:: EXERCISE DETAILS ::
Output each line of the data below exactly, omitting any image.

:: MATERIALS PROVIDED ::
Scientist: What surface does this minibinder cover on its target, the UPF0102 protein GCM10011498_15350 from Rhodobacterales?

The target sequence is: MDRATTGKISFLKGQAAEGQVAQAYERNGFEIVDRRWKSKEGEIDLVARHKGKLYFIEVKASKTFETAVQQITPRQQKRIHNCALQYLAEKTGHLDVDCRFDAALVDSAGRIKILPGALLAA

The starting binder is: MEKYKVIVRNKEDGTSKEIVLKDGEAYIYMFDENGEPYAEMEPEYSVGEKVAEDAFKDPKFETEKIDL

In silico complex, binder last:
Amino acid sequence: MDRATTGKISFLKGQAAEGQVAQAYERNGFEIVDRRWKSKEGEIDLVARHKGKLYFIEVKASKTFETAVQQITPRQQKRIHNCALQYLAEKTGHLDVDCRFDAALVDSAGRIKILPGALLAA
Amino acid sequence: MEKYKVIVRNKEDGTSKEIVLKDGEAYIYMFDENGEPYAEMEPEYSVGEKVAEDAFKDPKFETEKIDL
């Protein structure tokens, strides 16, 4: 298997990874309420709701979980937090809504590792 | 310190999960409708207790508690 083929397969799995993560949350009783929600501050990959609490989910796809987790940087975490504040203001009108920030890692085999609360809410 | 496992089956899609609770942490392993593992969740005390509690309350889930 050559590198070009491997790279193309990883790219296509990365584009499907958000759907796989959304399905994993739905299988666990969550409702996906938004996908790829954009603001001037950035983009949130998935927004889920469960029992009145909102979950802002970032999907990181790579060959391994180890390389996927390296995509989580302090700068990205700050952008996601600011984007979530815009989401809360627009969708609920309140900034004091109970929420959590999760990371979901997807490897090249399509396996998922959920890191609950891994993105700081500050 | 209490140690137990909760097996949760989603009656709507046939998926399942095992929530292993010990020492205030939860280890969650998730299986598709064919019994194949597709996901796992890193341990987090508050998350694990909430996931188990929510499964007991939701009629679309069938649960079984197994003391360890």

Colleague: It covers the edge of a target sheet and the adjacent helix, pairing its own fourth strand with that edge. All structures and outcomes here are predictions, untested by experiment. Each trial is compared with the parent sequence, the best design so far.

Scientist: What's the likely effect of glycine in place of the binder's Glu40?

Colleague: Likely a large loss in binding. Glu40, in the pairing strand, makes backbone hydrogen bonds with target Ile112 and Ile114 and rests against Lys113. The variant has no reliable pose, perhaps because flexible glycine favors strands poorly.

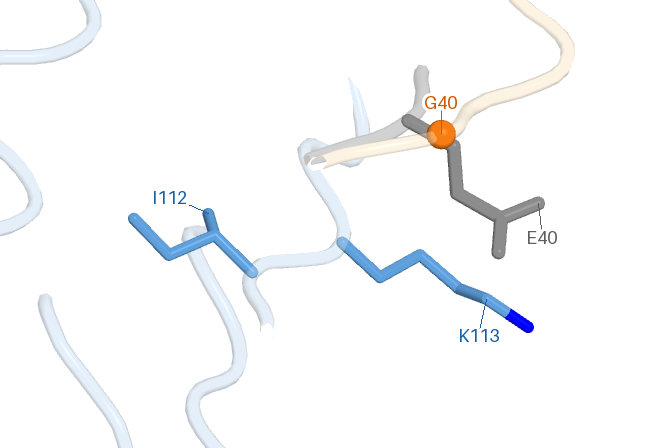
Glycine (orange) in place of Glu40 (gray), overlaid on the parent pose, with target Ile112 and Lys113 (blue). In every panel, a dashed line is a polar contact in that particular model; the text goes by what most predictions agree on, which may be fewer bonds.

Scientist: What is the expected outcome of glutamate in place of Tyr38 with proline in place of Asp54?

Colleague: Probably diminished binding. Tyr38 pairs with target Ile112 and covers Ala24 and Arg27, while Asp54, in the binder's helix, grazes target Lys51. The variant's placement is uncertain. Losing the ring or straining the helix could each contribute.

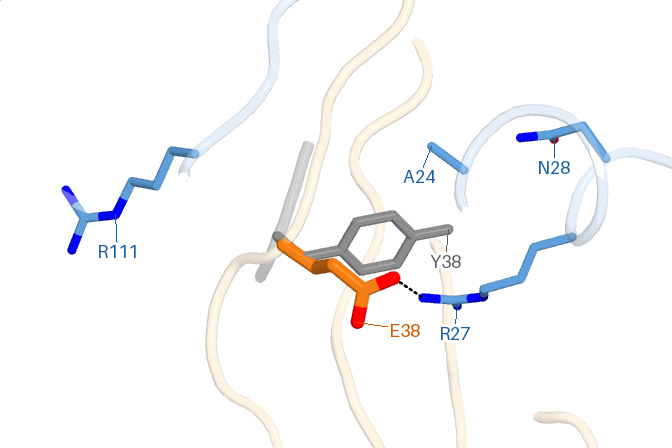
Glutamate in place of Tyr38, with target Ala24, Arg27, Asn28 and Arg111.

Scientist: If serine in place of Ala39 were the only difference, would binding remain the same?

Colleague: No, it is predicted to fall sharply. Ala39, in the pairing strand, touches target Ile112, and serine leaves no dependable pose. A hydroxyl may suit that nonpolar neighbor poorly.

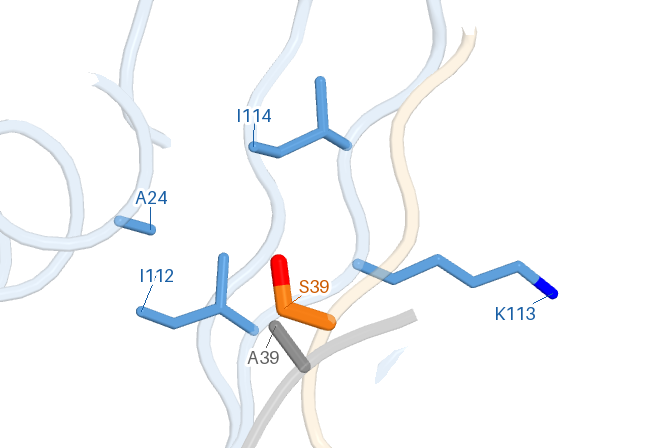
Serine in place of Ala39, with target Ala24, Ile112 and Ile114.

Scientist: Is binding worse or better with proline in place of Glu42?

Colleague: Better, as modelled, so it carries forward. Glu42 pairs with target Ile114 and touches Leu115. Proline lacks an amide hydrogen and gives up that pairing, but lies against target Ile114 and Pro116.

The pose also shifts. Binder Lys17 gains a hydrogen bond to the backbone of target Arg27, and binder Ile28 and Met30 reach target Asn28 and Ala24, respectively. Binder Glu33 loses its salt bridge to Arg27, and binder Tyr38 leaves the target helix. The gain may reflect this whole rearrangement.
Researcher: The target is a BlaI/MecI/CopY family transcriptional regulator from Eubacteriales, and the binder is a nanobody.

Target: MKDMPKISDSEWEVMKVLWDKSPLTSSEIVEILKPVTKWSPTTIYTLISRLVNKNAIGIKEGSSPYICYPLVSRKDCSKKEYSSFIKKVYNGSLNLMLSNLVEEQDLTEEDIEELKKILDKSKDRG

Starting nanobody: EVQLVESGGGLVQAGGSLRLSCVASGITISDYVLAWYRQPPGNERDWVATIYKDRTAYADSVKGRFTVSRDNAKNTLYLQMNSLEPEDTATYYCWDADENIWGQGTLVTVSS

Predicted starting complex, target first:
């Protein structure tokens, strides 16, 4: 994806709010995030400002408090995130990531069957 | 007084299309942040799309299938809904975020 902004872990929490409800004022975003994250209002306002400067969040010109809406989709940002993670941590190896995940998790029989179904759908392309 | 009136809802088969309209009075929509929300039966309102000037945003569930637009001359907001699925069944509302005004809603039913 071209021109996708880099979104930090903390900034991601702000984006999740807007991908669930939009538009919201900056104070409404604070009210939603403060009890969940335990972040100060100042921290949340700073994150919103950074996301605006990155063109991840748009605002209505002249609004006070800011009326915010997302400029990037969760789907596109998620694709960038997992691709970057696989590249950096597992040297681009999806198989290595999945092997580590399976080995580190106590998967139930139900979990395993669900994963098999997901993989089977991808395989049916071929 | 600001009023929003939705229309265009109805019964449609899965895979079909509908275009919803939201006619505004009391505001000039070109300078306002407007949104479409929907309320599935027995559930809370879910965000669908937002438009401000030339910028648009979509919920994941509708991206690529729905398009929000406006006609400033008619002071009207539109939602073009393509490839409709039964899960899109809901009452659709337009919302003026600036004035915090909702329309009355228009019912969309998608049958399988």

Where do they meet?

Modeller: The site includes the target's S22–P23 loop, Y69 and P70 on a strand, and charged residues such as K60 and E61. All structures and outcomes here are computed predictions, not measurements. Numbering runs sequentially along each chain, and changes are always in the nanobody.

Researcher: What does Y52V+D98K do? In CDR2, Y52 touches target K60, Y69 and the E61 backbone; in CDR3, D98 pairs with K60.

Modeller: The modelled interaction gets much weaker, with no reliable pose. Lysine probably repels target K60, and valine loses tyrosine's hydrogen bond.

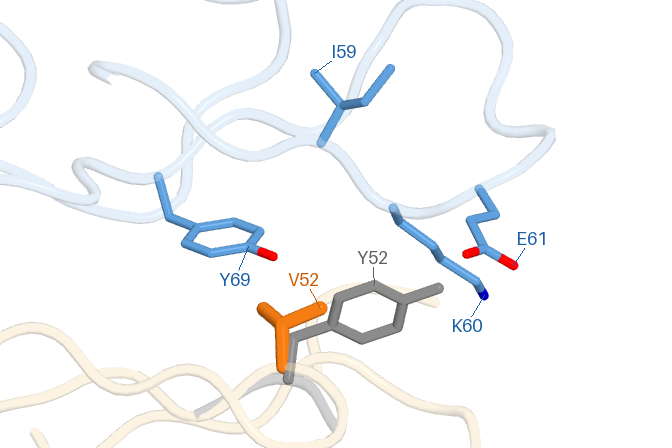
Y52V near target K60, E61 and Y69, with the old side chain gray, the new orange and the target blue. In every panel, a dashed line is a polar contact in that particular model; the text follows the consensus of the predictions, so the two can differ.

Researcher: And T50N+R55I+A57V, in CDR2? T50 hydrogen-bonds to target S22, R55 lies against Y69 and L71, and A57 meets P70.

:: OUTPUT OF THE TASK ::
Scientist: What surface does this minibinder cover on its target, the UPF0102 protein GCM10011498_15350 from Rhodobacterales?

The target sequence is: MDRATTGKISFLKGQAAEGQVAQAYERNGFEIVDRRWKSKEGEIDLVARHKGKLYFIEVKASKTFETAVQQITPRQQKRIHNCALQYLAEKTGHLDVDCRFDAALVDSAGRIKILPGALLAA

The starting binder is: MEKYKVIVRNKEDGTSKEIVLKDGEAYIYMFDENGEPYAEMEPEYSVGEKVAEDAFKDPKFETEKIDL

In silico complex, binder last:
Amino acid sequence: MDRATTGKISFLKGQAAEGQVAQAYERNGFEIVDRRWKSKEGEIDLVARHKGKLYFIEVKASKTFETAVQQITPRQQKRIHNCALQYLAEKTGHLDVDCRFDAALVDSAGRIKILPGALLAA
Amino acid sequence: MEKYKVIVRNKEDGTSKEIVLKDGEAYIYMFDENGEPYAEMEPEYSVGEKVAEDAFKDPKFETEKIDL
């Protein structure tokens, strides 16, 4: 298997990874309420709701979980937090809504590792 | 310190999960409708207790508690 083929397969799995993560949350009783929600501050990959609490989910796809987790940087975490504040203001009108920030890692085999609360809410 | 496992089956899609609770942490392993593992969740005390509690309350889930 050559590198070009491997790279193309990883790219296509990365584009499907958000759907796989959304399905994993739905299988666990969550409702996906938004996908790829954009603001001037950035983009949130998935927004889920469960029992009145909102979950802002970032999907990181790579060959391994180890390389996927390296995509989580302090700068990205700050952008996601600011984007979530815009989401809360627009969708609920309140900034004091109970929420959590999760990371979901997807490897090249399509396996998922959920890191609950891994993105700081500050 | 209490140690137990909760097996949760989603009656709507046939998926399942095992929530292993010990020492205030939860280890969650998730299986598709064919019994194949597709996901796992890193341990987090508050998350694990909430996931188990929510499964007991939701009629679309069938649960079984197994003391360890």

Colleague: It covers the edge of a target sheet and the adjacent helix, pairing its own fourth strand with that edge. All structures and outcomes here are predictions, untested by experiment. Each trial is compared with the parent sequence, the best design so far.

Scientist: What's the likely effect of glycine in place of the binder's Glu40?

Colleague: Likely a large loss in binding. Glu40, in the pairing strand, makes backbone hydrogen bonds with target Ile112 and Ile114 and rests against Lys113. The variant has no reliable pose, perhaps because flexible glycine favors strands poorly.

Glycine (orange) in place of Glu40 (gray), overlaid on the parent pose, with target Ile112 and Lys113 (blue). In every panel, a dashed line is a polar contact in that particular model; the text goes by what most predictions agree on, which may be fewer bonds.

Scientist: What is the expected outcome of glutamate in place of Tyr38 with proline in place of Asp54?

Colleague: Probably diminished binding. Tyr38 pairs with target Ile112 and covers Ala24 and Arg27, while Asp54, in the binder's helix, grazes target Lys51. The variant's placement is uncertain. Losing the ring or straining the helix could each contribute.

Glutamate in place of Tyr38, with target Ala24, Arg27, Asn28 and Arg111.

Scientist: If serine in place of Ala39 were the only difference, would binding remain the same?

Colleague: No, it is predicted to fall sharply. Ala39, in the pairing strand, touches target Ile112, and serine leaves no dependable pose. A hydroxyl may suit that nonpolar neighbor poorly.

Serine in place of Ala39, with target Ala24, Ile112 and Ile114.

Scientist: Is binding worse or better with proline in place of Glu42?

Colleague: Better, as modelled, so it carries forward. Glu42 pairs with target Ile114 and touches Leu115. Proline lacks an amide hydrogen and gives up that pairing, but lies against target Ile114 and Pro116.

The pose also shifts. Binder Lys17 gains a hydrogen bond to the backbone of target Arg27, and binder Ile28 and Met30 reach target Asn28 and Ala24, respectively. Binder Glu33 loses its salt bridge to Arg27, and binder Tyr38 leaves the target helix. The gain may reflect this whole rearrangement.
Researcher: The target is a BlaI/MecI/CopY family transcriptional regulator from Eubacteriales, and the binder is a nanobody.

Target: MKDMPKISDSEWEVMKVLWDKSPLTSSEIVEILKPVTKWSPTTIYTLISRLVNKNAIGIKEGSSPYICYPLVSRKDCSKKEYSSFIKKVYNGSLNLMLSNLVEEQDLTEEDIEELKKILDKSKDRG

Starting nanobody: EVQLVESGGGLVQAGGSLRLSCVASGITISDYVLAWYRQPPGNERDWVATIYKDRTAYADSVKGRFTVSRDNAKNTLYLQMNSLEPEDTATYYCWDADENIWGQGTLVTVSS

Predicted starting complex, target first:
């Protein structure tokens, strides 16, 4: 994806709010995030400002408090995130990531069957 | 007084299309942040799309299938809904975020 902004872990929490409800004022975003994250209002306002400067969040010109809406989709940002993670941590190896995940998790029989179904759908392309 | 009136809802088969309209009075929509929300039966309102000037945003569930637009001359907001699925069944509302005004809603039913 071209021109996708880099979104930090903390900034991601702000984006999740807007991908669930939009538009919201900056104070409404604070009210939603403060009890969940335990972040100060100042921290949340700073994150919103950074996301605006990155063109991840748009605002209505002249609004006070800011009326915010997302400029990037969760789907596109998620694709960038997992691709970057696989590249950096597992040297681009999806198989290595999945092997580590399976080995580190106590998967139930139900979990395993669900994963098999997901993989089977991808395989049916071929 | 600001009023929003939705229309265009109805019964449609899965895979079909509908275009919803939201006619505004009391505001000039070109300078306002407007949104479409929907309320599935027995559930809370879910965000669908937002438009401000030339910028648009979509919920994941509708991206690529729905398009929000406006006609400033008619002071009207539109939602073009393509490839409709039964899960899109809901009452659709337009919302003026600036004035915090909702329309009355228009019912969309998608049958399988």

Where do they meet?

Modeller: The site includes the target's S22–P23 loop, Y69 and P70 on a strand, and charged residues such as K60 and E61. All structures and outcomes here are computed predictions, not measurements. Numbering runs sequentially along each chain, and changes are always in the nanobody.

Researcher: What does Y52V+D98K do? In CDR2, Y52 touches target K60, Y69 and the E61 backbone; in CDR3, D98 pairs with K60.

Modeller: The modelled interaction gets much weaker, with no reliable pose. Lysine probably repels target K60, and valine loses tyrosine's hydrogen bond.

Y52V near target K60, E61 and Y69, with the old side chain gray, the new orange and the target blue. In every panel, a dashed line is a polar contact in that particular model; the text follows the consensus of the predictions, so the two can differ.

Researcher: And T50N+R55I+A57V, in CDR2? T50 hydrogen-bonds to target S22, R55 lies against Y69 and L71, and A57 meets P70.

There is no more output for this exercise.